It may seem strange that Luke assigns the beginning of the Baptist’s ministry to the high priesthood not only of Caiaphas but “of Annas and Caiaphas.” Annas, after all, was deposed from that office in A.D. 15, long before John’s ministry began, whether according to theory (a) [the traditional view] or (b) [the popular view]. That Luke assigns the beginning of John’s ministry to the high priesthood of Caiaphas (A.D. 18–36) we can understand, but why to that of Annas?

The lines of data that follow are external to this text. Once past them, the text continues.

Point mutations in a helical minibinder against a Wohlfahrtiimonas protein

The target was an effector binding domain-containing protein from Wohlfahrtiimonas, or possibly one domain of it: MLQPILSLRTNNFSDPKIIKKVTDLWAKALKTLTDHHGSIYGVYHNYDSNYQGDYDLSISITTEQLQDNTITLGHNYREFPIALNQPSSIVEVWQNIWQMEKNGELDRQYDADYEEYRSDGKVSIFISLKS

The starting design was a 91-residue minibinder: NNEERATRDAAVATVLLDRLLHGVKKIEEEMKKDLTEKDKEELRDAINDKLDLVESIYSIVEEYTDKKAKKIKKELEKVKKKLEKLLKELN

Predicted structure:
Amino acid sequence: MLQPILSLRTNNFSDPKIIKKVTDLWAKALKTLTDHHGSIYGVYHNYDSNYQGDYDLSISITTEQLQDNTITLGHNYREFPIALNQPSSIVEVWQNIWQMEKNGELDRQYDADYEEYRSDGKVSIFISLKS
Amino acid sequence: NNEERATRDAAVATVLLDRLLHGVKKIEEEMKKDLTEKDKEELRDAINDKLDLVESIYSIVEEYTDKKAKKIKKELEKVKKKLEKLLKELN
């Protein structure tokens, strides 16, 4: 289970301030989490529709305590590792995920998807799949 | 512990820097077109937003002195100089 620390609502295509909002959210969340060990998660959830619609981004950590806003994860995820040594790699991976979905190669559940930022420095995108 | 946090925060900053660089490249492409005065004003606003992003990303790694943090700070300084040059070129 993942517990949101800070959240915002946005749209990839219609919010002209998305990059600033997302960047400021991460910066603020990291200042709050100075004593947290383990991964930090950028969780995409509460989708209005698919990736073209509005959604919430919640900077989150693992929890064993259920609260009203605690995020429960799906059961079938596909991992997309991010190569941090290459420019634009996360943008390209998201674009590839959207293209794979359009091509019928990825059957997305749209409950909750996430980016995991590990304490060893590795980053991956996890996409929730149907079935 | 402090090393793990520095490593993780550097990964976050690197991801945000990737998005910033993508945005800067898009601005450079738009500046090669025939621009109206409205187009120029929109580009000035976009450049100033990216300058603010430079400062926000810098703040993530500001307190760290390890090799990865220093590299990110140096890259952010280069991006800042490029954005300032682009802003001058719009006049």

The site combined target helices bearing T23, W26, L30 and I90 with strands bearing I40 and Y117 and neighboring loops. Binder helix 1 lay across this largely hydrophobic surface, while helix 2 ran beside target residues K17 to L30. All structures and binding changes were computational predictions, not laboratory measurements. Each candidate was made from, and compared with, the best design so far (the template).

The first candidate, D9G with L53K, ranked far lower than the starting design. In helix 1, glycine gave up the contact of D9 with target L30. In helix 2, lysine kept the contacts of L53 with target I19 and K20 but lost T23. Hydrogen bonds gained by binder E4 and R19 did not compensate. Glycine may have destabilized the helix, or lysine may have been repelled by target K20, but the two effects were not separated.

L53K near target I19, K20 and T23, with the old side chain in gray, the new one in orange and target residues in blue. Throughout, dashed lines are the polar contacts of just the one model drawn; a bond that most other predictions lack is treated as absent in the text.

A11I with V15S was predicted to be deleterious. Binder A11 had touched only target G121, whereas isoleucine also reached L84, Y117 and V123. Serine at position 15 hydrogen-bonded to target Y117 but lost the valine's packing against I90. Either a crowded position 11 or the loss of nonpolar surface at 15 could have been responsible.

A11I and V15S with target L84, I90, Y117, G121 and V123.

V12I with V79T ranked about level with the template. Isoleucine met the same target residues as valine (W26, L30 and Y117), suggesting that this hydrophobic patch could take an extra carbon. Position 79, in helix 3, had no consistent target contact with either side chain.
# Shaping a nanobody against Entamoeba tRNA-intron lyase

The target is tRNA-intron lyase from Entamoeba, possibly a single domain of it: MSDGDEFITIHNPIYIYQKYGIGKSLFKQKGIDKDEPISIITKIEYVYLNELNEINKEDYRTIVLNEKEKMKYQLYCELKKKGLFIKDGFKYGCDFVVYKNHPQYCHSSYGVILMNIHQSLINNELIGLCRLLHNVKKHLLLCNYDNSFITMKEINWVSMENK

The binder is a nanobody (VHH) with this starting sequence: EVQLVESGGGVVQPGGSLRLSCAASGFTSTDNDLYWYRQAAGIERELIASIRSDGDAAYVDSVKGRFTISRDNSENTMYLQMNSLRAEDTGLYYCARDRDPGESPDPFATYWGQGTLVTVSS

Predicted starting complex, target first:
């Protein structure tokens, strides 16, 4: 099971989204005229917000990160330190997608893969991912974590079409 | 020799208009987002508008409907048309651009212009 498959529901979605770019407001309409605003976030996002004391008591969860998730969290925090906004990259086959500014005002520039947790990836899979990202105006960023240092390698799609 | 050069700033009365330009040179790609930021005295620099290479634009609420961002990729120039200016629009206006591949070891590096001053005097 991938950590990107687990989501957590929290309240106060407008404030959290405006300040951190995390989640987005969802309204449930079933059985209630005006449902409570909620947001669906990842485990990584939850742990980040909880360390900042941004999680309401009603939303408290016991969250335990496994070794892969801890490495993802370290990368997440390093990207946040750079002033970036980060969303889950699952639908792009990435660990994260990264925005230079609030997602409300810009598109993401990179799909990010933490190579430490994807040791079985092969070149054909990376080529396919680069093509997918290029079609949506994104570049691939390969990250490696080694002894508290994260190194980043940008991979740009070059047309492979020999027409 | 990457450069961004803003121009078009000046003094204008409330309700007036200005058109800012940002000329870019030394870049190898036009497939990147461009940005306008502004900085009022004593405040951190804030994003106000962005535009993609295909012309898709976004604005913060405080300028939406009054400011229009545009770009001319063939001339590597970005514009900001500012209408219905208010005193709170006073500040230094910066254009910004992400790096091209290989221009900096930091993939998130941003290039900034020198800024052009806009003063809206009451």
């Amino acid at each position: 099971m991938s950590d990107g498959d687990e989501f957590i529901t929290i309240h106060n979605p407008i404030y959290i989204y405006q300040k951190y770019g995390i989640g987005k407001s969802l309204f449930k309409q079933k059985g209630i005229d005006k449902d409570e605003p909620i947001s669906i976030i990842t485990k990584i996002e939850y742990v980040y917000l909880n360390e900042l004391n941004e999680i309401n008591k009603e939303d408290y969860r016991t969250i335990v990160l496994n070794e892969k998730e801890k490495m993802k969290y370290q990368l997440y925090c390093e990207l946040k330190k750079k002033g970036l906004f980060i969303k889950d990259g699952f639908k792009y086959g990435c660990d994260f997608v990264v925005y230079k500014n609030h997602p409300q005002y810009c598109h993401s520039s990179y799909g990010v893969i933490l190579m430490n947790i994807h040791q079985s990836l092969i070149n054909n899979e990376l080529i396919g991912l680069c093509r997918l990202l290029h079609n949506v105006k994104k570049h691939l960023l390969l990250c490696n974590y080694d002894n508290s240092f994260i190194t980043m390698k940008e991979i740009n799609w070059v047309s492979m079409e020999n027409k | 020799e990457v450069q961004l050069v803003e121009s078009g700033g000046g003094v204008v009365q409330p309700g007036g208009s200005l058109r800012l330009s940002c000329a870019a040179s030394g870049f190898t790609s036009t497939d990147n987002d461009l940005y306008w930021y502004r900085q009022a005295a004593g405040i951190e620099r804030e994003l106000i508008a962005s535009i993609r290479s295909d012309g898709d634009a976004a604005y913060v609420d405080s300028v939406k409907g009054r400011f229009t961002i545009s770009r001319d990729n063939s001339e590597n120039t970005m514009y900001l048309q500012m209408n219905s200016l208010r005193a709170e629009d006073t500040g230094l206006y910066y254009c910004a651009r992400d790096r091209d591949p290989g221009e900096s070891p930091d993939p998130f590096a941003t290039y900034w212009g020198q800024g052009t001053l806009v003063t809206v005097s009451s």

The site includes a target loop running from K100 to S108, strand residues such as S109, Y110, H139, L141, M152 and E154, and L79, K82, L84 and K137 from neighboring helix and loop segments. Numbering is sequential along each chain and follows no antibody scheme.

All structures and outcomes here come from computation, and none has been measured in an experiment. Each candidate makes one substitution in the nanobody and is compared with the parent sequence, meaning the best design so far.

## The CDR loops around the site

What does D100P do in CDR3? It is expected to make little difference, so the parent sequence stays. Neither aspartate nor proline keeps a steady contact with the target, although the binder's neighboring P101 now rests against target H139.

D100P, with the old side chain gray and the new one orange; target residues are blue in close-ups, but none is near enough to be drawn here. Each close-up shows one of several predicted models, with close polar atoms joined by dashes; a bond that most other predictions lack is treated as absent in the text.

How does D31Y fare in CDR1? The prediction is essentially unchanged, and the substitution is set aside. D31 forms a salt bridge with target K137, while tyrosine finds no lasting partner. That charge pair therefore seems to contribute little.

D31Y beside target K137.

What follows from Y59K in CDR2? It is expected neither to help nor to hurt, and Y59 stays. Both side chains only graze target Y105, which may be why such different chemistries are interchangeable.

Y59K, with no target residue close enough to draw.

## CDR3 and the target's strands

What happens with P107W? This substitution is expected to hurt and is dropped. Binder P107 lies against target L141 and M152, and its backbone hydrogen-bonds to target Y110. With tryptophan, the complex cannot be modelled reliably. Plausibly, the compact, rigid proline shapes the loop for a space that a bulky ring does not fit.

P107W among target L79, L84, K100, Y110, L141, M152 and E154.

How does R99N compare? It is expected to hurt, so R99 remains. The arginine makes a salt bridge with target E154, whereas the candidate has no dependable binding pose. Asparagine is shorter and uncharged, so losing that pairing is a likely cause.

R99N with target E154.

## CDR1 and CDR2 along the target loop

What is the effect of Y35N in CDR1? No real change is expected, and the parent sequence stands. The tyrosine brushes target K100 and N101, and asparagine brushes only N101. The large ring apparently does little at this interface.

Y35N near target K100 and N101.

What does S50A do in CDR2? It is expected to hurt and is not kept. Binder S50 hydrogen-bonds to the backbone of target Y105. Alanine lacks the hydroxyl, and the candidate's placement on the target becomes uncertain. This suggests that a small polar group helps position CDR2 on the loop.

Nevertheless, Luke is correct. He is thinking of the actual situation, not the merely formal one. The actual situation was that both Annas and Caiaphas were “in the drivers’s seat” during the entire period of John’s ministry and during the entire length of Christ’s ministry; Annas as well—perhaps even more than—Caiaphas [page 197, emphasis added].

Implications of the 15th Year of Tiberius

You may wonder, why am I belaboring this point? For this reason: The date Tiberius officially became Emperor shortly after the death of Augustus was September 18, AD 14. Counting inclusively, per the Roman norm, 15 years from this date yields the start of the Baptist’s ministry in AD 28. An AD 30 Crucifixion is too early to fit this. AD 33, on the other hand, appears to fit just fine—once appropriate, if somewhat conjectural, padding is added to stretch out the baptism > crucifixion timeline to 3-1/2 years (many scholars feel there should be a fourth Passover somewhere in there to accommodate everything that happens, though none of the Gospels mentions one). Furthermore, since this approach also places the Passover on a Friday, many scholars stop their analysis of the crucifixion date right there.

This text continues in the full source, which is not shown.